Official PyTorch implementation of "FaceGCD: Generalized Face Discovery via Dynamic Prefix Generation".
π Paper: arXiv:2507.22353
Recognizing and differentiating among both familiar and unfamiliar faces is a critical capability for face recognition systems and a key step toward artificial general intelligence (AGI).

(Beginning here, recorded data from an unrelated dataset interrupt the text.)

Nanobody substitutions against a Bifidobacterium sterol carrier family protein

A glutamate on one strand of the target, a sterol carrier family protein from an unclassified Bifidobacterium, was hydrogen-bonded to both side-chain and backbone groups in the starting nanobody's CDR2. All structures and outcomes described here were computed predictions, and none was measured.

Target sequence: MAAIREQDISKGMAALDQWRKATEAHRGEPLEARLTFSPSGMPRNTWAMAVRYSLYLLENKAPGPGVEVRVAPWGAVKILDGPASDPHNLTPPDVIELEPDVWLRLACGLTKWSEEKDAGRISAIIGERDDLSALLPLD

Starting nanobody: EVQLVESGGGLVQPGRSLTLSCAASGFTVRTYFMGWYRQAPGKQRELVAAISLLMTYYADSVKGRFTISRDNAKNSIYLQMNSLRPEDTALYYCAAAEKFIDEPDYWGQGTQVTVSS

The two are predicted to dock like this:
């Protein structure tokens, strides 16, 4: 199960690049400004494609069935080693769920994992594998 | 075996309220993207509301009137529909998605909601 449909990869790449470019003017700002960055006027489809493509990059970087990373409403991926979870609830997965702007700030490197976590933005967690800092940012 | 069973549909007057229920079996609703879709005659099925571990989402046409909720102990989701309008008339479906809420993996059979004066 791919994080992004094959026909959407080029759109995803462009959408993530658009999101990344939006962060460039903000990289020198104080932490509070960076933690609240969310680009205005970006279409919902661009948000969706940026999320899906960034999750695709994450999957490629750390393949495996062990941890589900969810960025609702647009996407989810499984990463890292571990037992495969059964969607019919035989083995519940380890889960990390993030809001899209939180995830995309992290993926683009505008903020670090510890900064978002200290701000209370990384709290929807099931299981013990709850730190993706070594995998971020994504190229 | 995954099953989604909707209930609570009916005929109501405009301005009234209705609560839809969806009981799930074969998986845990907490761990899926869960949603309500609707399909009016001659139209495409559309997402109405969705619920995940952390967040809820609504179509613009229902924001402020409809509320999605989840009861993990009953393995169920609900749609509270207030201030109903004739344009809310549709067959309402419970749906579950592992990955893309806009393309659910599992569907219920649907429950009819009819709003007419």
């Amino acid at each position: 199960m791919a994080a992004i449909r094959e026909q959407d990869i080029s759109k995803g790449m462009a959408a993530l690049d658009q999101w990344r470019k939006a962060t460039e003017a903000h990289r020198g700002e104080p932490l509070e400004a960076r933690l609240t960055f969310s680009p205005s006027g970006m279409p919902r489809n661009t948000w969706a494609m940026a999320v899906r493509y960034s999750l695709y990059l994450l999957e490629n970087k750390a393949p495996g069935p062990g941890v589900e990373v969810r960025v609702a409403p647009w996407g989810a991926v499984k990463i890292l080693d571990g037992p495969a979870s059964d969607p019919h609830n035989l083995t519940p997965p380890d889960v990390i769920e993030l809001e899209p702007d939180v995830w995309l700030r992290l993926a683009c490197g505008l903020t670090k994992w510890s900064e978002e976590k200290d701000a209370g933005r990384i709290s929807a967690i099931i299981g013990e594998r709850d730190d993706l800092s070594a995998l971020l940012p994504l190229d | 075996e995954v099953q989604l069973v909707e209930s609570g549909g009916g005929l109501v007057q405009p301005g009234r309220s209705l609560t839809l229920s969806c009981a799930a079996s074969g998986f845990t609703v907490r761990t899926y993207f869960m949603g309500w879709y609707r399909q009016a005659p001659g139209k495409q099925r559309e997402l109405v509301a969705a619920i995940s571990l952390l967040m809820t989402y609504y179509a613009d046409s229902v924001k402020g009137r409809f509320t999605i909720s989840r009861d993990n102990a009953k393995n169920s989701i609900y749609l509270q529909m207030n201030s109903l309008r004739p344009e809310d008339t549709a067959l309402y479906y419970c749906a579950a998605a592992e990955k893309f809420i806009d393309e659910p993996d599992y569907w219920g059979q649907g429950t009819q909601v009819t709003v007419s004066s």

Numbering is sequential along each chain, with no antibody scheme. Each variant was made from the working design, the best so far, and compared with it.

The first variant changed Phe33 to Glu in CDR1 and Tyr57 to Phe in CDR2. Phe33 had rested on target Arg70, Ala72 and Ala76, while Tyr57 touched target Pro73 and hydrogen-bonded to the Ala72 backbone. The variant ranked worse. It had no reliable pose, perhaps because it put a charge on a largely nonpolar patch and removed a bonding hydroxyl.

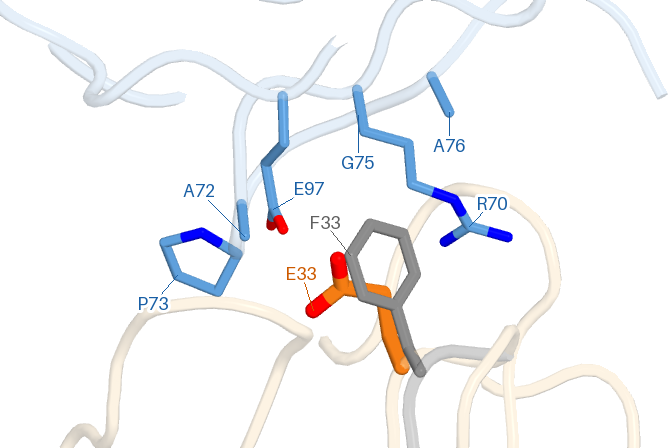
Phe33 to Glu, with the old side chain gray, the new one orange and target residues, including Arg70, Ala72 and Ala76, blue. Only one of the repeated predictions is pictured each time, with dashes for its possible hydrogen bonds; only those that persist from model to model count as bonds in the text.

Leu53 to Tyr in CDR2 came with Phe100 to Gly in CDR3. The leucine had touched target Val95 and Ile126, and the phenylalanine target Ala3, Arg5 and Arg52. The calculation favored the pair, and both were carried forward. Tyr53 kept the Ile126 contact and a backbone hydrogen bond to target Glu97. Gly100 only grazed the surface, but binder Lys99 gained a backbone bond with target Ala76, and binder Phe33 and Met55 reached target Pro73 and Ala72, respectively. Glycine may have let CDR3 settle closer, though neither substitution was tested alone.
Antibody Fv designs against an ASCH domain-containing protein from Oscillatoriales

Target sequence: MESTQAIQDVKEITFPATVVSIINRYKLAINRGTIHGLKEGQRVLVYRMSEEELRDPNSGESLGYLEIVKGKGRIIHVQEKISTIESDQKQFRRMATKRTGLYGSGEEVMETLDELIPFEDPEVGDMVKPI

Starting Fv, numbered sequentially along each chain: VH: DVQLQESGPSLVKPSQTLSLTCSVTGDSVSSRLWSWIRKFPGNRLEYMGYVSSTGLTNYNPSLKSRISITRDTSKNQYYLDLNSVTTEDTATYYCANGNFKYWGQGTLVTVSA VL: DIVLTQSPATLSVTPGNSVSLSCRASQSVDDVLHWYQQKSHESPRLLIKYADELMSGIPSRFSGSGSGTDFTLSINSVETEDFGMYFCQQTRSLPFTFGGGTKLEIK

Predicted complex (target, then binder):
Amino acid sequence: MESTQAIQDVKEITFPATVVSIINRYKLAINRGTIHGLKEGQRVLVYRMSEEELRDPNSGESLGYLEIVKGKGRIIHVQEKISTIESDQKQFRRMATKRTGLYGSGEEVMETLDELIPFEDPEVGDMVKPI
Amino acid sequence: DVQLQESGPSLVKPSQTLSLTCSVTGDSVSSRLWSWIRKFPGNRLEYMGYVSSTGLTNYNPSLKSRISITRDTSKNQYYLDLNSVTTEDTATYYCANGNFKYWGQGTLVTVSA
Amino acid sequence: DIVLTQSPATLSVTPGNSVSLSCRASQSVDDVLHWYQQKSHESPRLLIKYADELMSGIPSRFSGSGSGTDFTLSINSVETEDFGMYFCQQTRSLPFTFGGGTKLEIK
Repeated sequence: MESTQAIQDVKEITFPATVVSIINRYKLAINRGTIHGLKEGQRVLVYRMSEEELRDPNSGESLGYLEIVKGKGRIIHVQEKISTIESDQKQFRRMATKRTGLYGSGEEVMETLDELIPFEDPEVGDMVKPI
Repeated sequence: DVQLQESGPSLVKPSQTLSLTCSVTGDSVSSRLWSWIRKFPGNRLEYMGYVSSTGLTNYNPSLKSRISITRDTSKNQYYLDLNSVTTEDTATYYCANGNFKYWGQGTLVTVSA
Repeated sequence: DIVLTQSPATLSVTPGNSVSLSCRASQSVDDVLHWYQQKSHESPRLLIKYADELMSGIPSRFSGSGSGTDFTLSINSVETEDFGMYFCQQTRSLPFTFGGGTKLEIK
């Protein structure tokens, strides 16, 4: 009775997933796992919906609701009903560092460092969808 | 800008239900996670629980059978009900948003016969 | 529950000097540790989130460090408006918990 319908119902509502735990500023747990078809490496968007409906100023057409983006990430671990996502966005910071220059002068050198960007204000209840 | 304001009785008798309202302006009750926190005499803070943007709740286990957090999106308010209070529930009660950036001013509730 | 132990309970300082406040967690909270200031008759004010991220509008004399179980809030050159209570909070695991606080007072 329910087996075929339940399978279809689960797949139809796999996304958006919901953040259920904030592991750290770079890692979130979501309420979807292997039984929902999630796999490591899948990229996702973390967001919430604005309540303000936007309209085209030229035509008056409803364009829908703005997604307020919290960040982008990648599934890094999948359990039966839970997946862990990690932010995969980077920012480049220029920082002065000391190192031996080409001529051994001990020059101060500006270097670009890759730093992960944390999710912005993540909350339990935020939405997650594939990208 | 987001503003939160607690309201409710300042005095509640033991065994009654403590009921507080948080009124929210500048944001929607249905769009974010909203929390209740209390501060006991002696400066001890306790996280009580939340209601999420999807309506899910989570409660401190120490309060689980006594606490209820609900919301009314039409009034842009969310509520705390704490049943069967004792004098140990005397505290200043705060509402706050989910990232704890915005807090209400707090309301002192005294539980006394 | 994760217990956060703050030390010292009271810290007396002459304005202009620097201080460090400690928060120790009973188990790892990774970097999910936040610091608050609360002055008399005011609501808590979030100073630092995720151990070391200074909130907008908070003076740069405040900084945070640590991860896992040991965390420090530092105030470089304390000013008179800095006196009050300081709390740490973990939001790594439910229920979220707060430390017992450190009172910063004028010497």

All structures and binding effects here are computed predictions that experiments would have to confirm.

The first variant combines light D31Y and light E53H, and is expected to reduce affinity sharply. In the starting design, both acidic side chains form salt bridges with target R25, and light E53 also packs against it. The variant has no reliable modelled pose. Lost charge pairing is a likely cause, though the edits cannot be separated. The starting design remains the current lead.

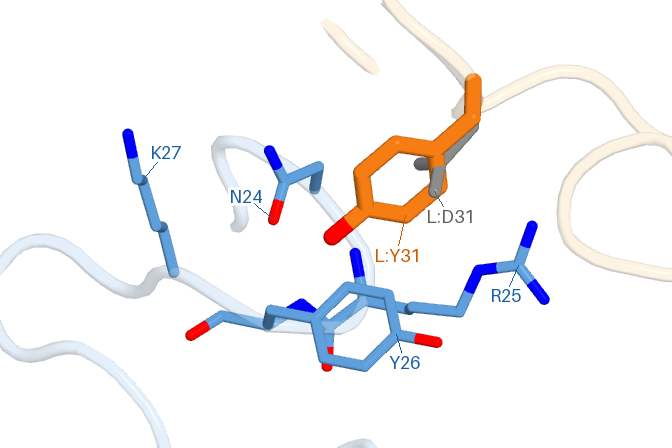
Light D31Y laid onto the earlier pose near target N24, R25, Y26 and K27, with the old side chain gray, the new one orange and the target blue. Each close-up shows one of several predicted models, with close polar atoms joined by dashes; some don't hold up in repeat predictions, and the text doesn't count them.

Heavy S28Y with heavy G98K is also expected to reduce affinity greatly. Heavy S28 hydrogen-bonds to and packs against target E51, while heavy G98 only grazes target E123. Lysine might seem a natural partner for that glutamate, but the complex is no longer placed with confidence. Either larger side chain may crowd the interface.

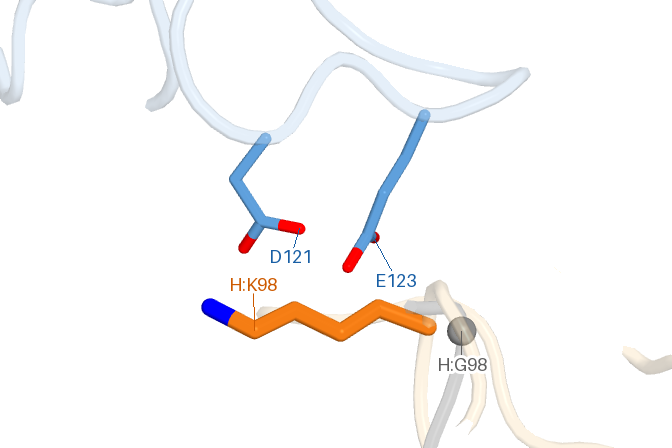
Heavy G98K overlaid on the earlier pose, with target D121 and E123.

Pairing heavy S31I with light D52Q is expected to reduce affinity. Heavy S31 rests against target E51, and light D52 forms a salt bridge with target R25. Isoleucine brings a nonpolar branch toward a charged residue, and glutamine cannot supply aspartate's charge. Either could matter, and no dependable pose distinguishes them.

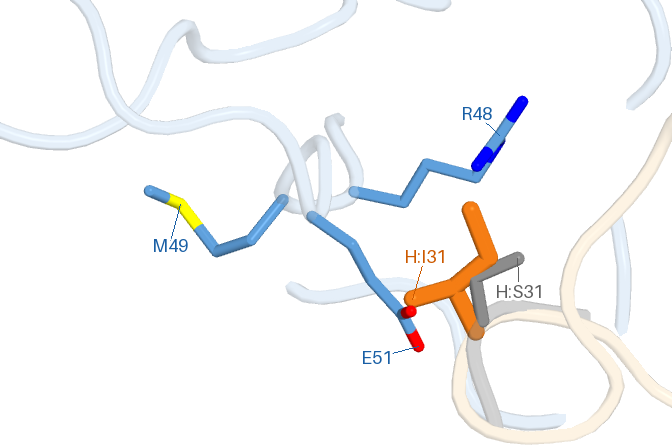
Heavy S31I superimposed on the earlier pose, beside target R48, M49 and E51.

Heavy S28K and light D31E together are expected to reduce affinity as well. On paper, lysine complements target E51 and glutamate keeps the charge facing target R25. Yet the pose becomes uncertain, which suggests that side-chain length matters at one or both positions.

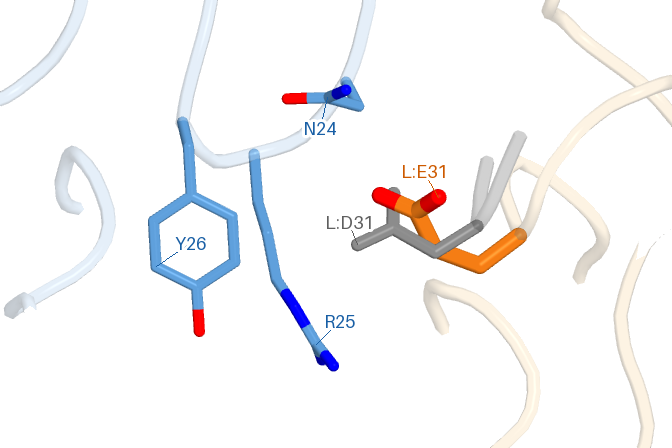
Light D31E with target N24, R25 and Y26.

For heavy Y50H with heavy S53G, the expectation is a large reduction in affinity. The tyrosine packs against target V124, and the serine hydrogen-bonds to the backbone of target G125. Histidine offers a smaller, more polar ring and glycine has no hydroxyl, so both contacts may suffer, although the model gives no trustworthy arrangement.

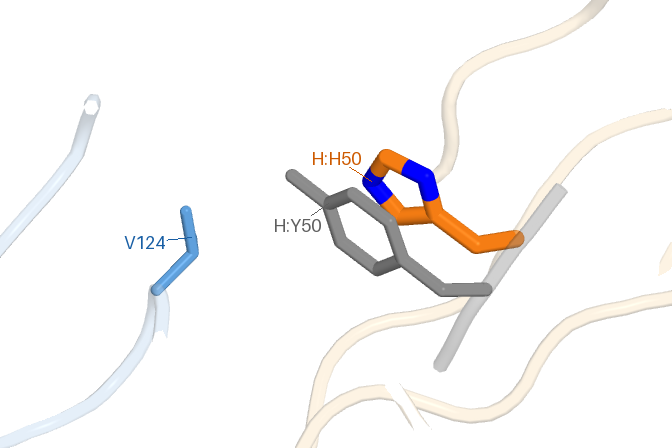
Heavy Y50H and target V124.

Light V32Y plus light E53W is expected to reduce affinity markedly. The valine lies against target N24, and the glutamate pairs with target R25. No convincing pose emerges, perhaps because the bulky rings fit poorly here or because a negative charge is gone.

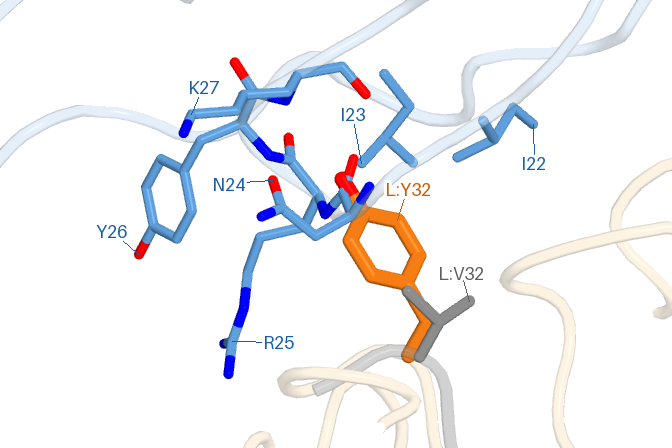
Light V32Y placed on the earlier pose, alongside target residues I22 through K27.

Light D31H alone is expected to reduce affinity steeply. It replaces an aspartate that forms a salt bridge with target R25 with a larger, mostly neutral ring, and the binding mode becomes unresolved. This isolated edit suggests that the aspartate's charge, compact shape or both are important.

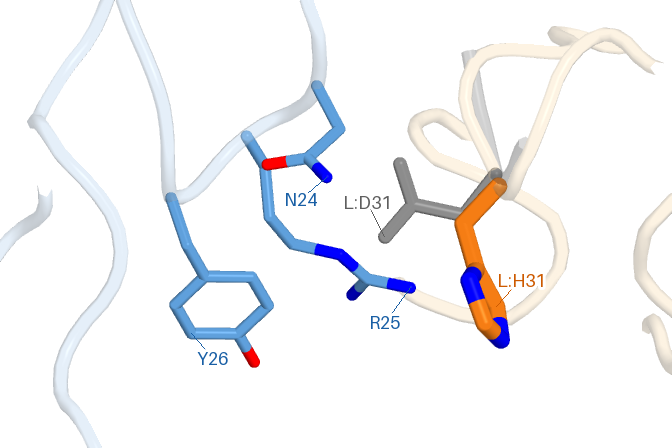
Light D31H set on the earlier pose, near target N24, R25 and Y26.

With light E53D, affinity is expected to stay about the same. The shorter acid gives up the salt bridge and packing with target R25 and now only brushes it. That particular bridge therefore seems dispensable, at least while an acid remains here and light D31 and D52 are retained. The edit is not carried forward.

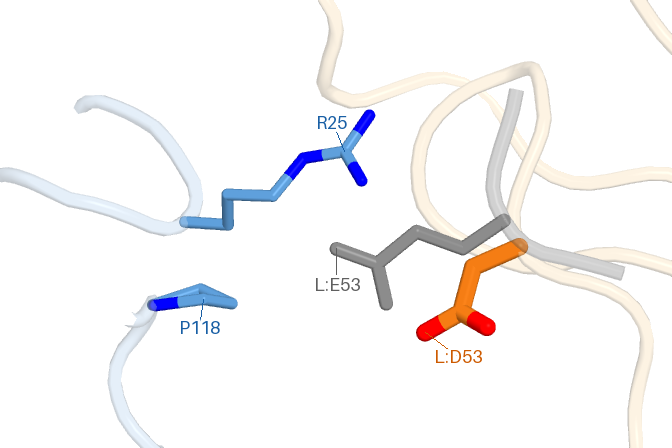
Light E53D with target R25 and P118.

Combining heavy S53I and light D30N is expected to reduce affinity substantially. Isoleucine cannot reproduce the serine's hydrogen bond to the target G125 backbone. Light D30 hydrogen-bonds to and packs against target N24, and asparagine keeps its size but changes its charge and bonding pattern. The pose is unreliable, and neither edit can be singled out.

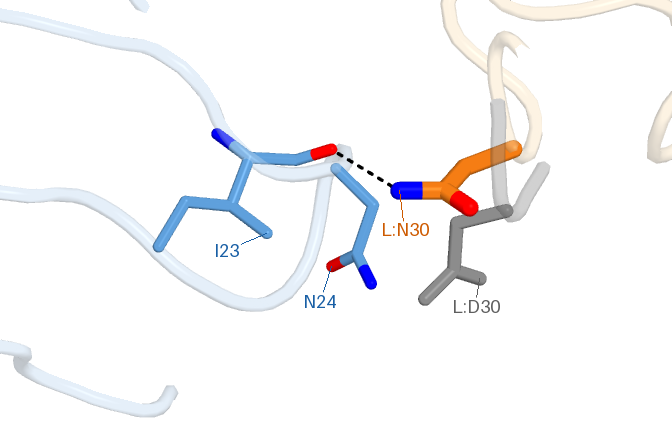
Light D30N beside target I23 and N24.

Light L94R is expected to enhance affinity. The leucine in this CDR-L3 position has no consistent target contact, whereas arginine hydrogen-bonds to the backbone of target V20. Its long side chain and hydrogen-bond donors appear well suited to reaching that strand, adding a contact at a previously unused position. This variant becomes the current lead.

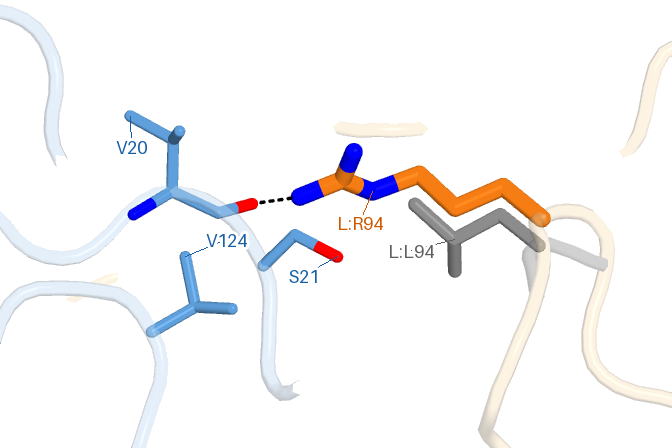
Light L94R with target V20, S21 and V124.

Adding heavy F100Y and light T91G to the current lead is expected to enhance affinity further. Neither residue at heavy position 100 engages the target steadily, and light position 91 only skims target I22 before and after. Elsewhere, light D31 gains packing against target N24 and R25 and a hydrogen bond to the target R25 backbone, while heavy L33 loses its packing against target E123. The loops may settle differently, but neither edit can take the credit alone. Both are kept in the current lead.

This repository introduces Generalized Face Discovery (GFD), a novel open-world face recognition task that unifies traditional face identification with generalized category discovery (GCD).
- Novel Task: GFD requires recognizing both labeled and unlabeled known identities (IDs) while simultaneously discovering new, previously unseen IDs
- Dynamic Prefix Generation: Instance-specific feature extractors using lightweight, layer-wise prefixes generated on-the-fly by a HyperNetwork
- State-of-the-art Performance: Significantly outperforms existing GCD methods and ArcFace baseline on fine-grained face recognition tasks
- High Cardinality Support: Handles hundreds or thousands of visually similar face IDs effectively
- Generalized Face Discovery (GFD): A new task formulation that bridges face identification and clustering in open-world scenarios
- Dynamic Prefix Mechanism: HyperNetwork-based prefix generators that create instance-specific feature extractors without massive model capacity
- Comprehensive Benchmarks: Six GFD benchmark datasets (YTF-500/1000/2000, CASIA-500/1000/2000)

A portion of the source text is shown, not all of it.